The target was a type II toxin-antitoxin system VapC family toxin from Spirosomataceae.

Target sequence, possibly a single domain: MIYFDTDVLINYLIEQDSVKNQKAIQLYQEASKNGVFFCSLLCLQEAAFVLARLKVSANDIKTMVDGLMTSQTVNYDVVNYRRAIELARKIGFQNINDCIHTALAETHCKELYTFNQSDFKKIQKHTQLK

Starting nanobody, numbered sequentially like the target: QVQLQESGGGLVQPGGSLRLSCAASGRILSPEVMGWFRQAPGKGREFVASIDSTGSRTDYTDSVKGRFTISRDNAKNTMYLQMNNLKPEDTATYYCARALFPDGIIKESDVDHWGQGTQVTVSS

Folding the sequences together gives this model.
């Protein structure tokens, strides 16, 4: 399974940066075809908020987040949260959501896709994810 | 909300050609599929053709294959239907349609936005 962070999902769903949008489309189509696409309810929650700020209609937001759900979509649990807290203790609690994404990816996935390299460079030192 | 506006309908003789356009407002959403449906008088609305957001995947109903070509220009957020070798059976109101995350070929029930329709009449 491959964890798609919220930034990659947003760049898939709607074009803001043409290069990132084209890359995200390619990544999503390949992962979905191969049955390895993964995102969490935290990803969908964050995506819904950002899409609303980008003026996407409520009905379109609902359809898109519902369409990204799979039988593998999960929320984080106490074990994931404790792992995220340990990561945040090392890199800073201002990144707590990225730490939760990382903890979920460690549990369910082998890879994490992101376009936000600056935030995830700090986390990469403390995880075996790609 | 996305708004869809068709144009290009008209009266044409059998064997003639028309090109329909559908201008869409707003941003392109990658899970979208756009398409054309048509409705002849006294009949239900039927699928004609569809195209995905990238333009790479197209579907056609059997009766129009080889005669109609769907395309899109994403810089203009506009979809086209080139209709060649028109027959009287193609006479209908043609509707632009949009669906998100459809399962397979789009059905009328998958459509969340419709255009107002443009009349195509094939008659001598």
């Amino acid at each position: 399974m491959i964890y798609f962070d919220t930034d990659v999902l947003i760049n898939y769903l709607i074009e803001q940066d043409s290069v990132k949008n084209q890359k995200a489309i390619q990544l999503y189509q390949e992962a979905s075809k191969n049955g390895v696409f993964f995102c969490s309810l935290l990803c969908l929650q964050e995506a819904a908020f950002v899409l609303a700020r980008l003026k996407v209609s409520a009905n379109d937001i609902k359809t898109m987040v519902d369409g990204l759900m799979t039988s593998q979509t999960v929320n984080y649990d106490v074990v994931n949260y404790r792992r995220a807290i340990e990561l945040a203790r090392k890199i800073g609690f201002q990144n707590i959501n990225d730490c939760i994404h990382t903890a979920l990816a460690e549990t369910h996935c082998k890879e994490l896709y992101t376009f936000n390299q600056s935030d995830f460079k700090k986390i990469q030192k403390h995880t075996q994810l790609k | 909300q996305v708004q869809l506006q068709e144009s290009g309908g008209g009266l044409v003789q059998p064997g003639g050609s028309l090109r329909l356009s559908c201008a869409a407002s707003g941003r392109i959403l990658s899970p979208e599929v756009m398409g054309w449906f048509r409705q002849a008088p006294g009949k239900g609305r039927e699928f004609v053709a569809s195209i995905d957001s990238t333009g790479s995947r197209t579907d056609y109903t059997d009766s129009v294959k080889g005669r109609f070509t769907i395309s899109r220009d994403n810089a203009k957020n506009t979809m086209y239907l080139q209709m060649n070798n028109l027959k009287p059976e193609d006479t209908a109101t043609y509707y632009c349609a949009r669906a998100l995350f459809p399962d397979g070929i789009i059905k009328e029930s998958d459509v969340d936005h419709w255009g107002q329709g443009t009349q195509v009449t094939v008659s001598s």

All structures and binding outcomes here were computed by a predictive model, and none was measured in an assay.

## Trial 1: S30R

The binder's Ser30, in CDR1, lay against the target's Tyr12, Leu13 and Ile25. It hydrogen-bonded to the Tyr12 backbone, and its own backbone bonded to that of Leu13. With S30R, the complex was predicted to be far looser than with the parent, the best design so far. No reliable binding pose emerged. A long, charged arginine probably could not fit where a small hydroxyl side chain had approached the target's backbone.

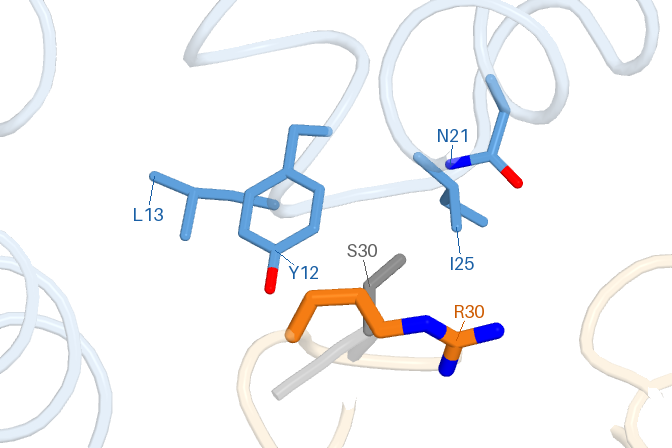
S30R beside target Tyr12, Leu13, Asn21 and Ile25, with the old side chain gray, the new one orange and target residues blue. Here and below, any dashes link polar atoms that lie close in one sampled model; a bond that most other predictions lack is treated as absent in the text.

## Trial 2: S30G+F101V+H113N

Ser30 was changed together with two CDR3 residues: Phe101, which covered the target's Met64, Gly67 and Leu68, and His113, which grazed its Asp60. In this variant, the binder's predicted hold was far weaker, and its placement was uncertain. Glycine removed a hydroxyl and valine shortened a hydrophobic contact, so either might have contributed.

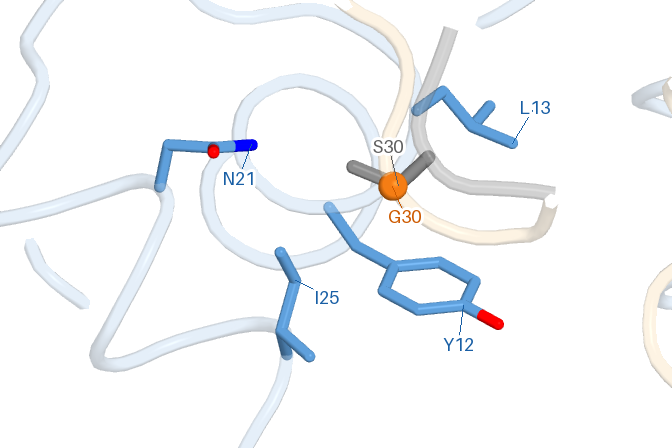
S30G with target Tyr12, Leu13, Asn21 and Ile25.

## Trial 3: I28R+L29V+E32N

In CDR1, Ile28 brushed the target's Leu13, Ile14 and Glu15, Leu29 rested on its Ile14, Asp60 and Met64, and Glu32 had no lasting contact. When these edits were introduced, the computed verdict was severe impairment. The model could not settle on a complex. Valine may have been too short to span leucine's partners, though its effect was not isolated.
###
— What the exercise asks —
Look back at the entries above and repeat, unchanged, every line from the line holding "Target sequence, possibly" through the line holding "Folding the sequences".

— Final answer —
Target sequence, possibly a single domain: MIYFDTDVLINYLIEQDSVKNQKAIQLYQEASKNGVFFCSLLCLQEAAFVLARLKVSANDIKTMVDGLMTSQTVNYDVVNYRRAIELARKIGFQNINDCIHTALAETHCKELYTFNQSDFKKIQKHTQLK

Starting nanobody, numbered sequentially like the target: QVQLQESGGGLVQPGGSLRLSCAASGRILSPEVMGWFRQAPGKGREFVASIDSTGSRTDYTDSVKGRFTISRDNAKNTMYLQMNNLKPEDTATYYCARALFPDGIIKESDVDHWGQGTQVTVSS

Folding the sequences together gives this model.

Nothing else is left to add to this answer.